My presentation was not a success; Simon was (rightly) unhappy with a lack of precision in my drawings and failure to reproduce the images present in my memory. However, despite lack of sophisticated product material, I found the process a success in that I have identified themes in my design with roots in my experiences.

Spatial History

Categories:
Imagination Badger's House
Ruins and Relics railway formations
Monuments (in the landscape) Portchester Castle,
Groundedness (or Earthiness) 'trench' cubby, House Without Rooms
Enclosure (esp. centric spaces) Newton Cenotaph
Modernism Sunny Meed, Architecture Building, Unite de Habitation

Text from presentation:

Monuments in the Landscape - Portchester Castle.

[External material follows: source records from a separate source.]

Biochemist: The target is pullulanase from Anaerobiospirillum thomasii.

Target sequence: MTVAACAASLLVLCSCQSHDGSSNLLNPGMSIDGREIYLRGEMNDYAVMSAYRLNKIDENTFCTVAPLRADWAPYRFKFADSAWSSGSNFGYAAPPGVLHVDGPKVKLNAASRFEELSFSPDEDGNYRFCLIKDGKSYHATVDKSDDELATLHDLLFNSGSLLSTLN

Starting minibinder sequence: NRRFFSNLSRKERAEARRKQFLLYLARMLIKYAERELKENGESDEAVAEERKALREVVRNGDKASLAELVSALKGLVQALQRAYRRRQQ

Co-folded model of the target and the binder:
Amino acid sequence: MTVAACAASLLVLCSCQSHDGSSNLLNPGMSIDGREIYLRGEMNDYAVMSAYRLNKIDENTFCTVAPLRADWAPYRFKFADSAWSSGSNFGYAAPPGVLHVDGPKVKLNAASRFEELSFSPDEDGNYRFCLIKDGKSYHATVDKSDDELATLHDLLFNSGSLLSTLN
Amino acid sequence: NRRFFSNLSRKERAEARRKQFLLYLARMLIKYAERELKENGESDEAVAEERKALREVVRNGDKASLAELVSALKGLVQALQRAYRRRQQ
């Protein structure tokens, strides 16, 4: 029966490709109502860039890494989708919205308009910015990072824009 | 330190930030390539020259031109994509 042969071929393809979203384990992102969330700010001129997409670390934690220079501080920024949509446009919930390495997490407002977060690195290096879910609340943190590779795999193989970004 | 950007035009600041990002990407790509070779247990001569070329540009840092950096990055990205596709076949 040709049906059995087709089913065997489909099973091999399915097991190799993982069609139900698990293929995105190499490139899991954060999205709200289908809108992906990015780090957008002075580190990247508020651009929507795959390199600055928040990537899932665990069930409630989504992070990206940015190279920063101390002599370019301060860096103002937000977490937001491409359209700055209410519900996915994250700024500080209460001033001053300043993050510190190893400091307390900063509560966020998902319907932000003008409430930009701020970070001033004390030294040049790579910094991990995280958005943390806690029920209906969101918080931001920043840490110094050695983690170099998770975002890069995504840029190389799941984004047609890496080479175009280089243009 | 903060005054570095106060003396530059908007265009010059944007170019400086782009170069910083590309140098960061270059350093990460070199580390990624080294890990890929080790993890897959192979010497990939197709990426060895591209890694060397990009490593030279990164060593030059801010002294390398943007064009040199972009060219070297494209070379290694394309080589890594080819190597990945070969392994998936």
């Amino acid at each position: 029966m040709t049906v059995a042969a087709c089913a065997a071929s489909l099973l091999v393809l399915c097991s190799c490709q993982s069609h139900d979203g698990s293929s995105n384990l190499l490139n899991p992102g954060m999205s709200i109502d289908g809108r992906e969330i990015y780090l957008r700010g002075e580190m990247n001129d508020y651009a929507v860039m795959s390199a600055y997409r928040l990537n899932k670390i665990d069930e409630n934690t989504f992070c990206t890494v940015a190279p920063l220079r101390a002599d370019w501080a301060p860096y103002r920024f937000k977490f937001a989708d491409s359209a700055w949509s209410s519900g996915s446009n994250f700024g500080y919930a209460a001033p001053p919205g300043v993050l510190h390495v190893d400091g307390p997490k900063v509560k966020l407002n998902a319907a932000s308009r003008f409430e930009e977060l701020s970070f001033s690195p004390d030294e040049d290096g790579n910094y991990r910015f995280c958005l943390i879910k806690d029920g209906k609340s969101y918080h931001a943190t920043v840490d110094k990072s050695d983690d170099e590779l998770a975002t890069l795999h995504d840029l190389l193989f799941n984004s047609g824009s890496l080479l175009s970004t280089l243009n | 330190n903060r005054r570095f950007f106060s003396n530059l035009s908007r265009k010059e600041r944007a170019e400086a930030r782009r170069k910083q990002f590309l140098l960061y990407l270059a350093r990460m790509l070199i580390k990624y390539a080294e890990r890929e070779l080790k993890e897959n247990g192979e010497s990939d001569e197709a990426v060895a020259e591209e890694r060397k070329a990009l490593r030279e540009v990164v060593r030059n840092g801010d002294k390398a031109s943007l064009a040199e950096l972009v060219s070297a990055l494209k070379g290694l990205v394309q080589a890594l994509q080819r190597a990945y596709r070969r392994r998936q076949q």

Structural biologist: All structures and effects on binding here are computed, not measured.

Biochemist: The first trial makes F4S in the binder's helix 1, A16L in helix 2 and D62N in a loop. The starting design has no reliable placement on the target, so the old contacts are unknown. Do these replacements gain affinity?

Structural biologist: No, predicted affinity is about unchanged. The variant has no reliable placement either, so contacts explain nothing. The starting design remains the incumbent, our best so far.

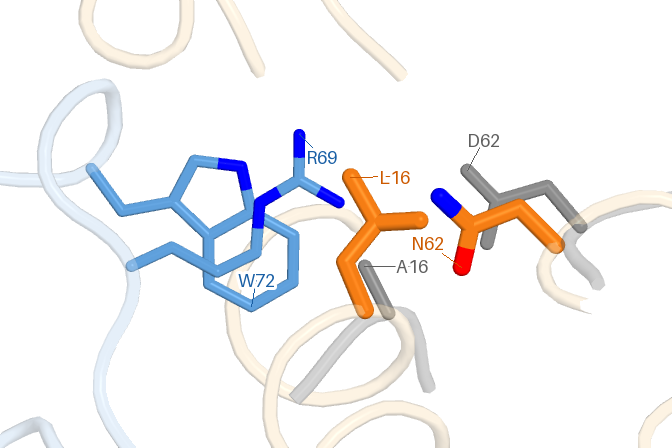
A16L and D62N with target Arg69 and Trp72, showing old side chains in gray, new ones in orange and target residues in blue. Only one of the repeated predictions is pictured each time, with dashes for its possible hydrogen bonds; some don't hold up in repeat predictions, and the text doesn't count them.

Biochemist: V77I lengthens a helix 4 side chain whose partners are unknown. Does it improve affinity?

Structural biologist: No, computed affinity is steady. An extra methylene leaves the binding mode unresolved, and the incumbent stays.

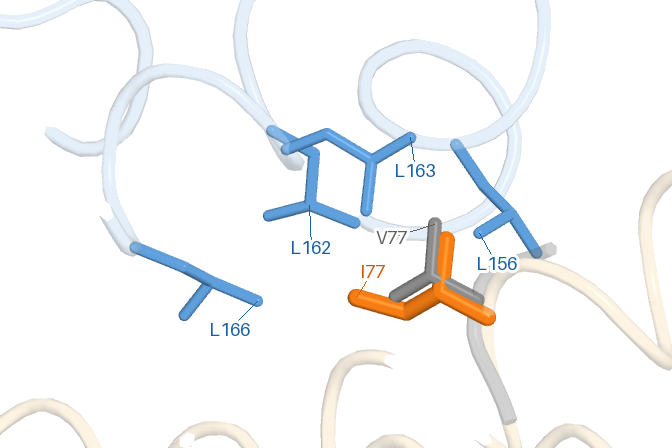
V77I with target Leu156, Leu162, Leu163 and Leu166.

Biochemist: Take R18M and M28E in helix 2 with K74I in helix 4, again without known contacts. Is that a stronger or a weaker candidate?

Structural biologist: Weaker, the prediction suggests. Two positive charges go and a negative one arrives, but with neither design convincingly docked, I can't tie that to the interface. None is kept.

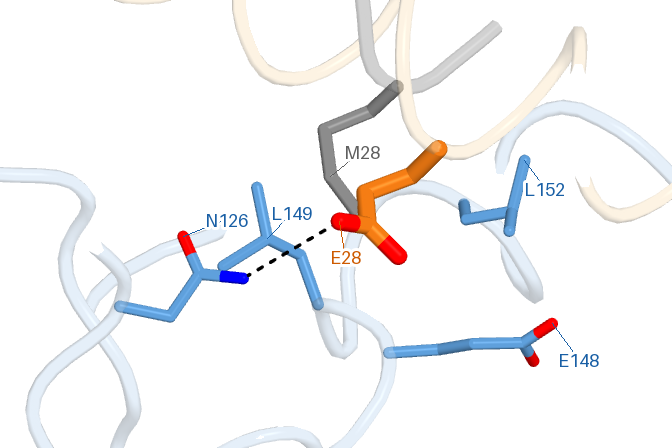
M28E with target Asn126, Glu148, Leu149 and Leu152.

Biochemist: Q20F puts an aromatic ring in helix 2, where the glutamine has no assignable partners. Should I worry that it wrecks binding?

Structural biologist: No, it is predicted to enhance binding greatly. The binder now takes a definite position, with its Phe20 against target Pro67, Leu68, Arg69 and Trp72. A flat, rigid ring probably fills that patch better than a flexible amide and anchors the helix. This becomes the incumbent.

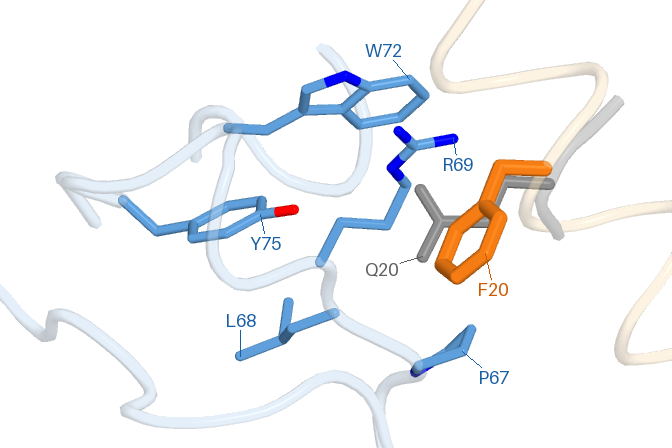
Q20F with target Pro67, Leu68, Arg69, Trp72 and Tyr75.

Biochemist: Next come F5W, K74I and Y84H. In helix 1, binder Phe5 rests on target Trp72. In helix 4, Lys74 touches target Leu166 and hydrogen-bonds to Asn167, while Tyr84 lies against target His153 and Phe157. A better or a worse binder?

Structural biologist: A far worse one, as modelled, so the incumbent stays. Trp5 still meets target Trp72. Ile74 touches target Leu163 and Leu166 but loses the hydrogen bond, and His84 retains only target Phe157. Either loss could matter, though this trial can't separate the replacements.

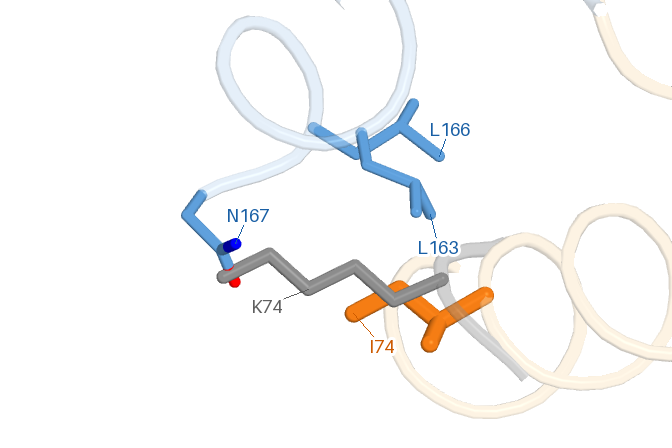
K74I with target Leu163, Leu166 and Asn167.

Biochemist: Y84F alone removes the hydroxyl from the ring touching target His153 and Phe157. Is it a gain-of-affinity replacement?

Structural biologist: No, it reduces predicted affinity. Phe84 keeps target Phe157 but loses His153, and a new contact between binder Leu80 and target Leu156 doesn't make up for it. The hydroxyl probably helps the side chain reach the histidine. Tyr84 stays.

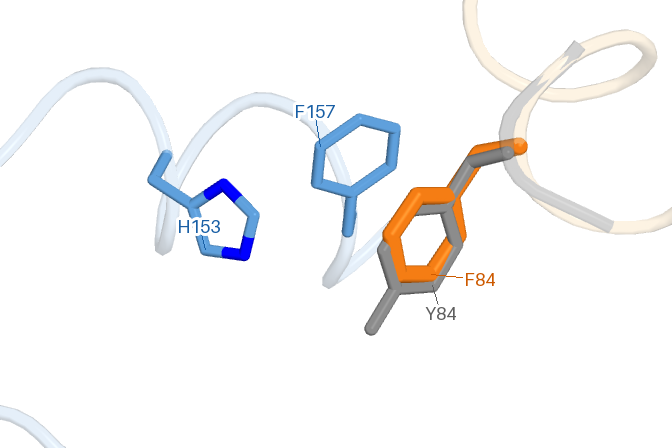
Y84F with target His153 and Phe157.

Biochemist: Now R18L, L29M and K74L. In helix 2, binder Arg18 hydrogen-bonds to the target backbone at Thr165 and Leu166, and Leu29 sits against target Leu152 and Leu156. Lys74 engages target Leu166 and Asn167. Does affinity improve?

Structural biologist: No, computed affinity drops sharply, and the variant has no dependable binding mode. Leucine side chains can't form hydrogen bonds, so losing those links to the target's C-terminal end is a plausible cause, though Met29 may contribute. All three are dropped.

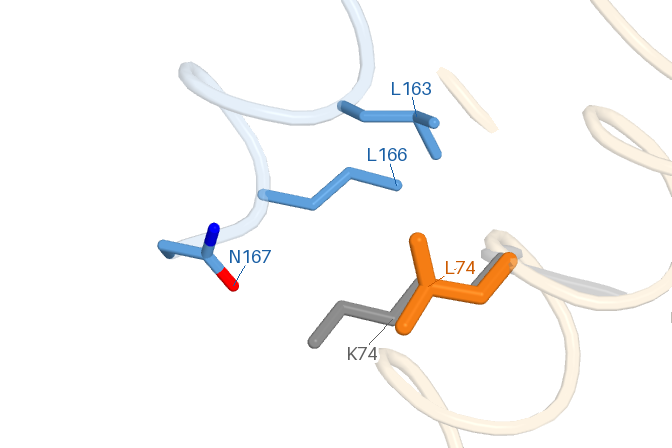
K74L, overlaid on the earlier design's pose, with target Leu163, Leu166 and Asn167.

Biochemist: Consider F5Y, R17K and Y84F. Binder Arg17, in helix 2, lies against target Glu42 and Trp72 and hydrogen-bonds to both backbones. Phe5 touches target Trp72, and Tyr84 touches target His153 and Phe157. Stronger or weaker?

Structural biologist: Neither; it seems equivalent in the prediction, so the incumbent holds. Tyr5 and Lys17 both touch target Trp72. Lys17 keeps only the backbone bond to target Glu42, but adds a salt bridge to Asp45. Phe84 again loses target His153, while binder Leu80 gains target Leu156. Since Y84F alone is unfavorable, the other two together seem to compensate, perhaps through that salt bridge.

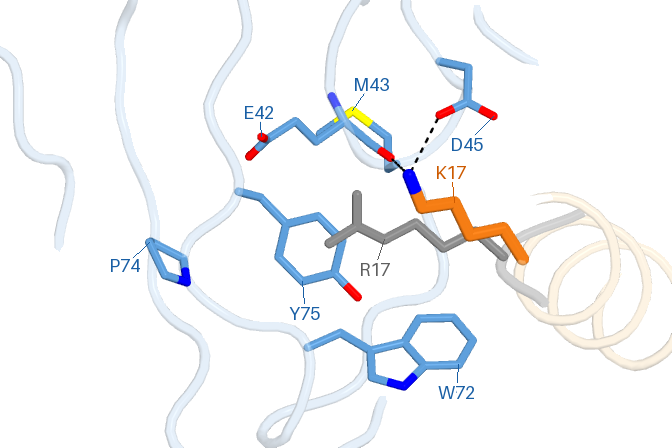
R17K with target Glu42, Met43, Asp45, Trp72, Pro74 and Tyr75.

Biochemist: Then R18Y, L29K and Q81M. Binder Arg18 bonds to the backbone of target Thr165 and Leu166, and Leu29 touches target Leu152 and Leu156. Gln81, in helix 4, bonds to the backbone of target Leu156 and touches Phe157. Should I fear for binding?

This is a castle I visited as a child whilst living in England. I visited many castles, but this is the one I remember best, so must have had some significance.

The south coast of England in this area is low and marshy, with tidal mud-flats, stony beaches, and low swampy hinterlands. This castle, the walls of which are 6m high, and the Keep rising to 30m, is a significant high point in this low lying landscape. It has a strong sense of history - various parts were built by the Romans, Saxons and Normans, as well as additions being made as late as the 18th and 19th centuries. The site has been continually occupied for a long time, probably in excess of 2000 years.

Essential qualities:

Contextual scale: The Castle stands out, acting as a landmark and symbol of power (a power now faded).

Sense of history, timelessness and immortality: The castle is tangibly a lasting object. The history can be sensed directly; seen, touched. Small marks were stones have been worked were made by the Romans. English longbowmen stood at these very windows to defend England against French invasions. There is a direct connection between me, standing here, and them, standing here.

Materiality: The castle is very much of the earth. It is made of flint stones, and sits, firmly rooted into the earth, and immovable object as constant as the sun and stars. It has weathered over time, it is stronger than time, but also a product of it. It was made by hand from the very stuff of the earth itself.

Sense of Object: The castle is an object; it is honeycombed with mysterious passages, spiral stairs, dungeons, towers, battlements, windows, gates, strange chambers. This can be perceived and imagined as I climb through it.


My Own Projects
Frequent use thick, heavy masonry elements, a monumental presence in the landscape, a sense of strong attachment to the earth, ideas of defensive sanctuary against the outside world.

Canons of Good Architecture.
While it has Poetic and Tectonic aspects, the Castle is most strongly a Narrative artifact - it is the stories both half imagined and actual which are the most powerful effects of its presence.

portchester castle - plan


portchester castle - section

newton cenotaph - 1:2000 sectional model

2 comments:

HG said...

I think I have an attachment to Middle Eastern forts, though for different reasons. They are grounded in a way that the surrounding landscape is not. I am also fascinated by the way they filter light into the building (remember images from the Hassan Fathy book?)

It is quite likely that I will be going to the UK at some point in the next year, and I would love to visit some castles or enclosed towns. I am quite keen on seeing White Tower (Tower of London) and Edinburgh Castle, though I suspect I will want to see everything that I can!

FJE said...

I have also visited Conway Castle, in north Wales. It is very well preserved. Guildford Castle is nice, but I'm sure there are many like it all over. My memories of Edinburgh Castle are a little hazy - it was full of preparations for the Tattoo.

I think about Fathy quite often - the very primal nature of the crafts involved. Those images certainly stick in the mind.

In my reading of the Utzon book, I have been hearing a lot about Islamic architecture, as the author considers it the greatest influence upon Utzon (esp. where the Sydney Opera House and Fredensborg Housing are concerned).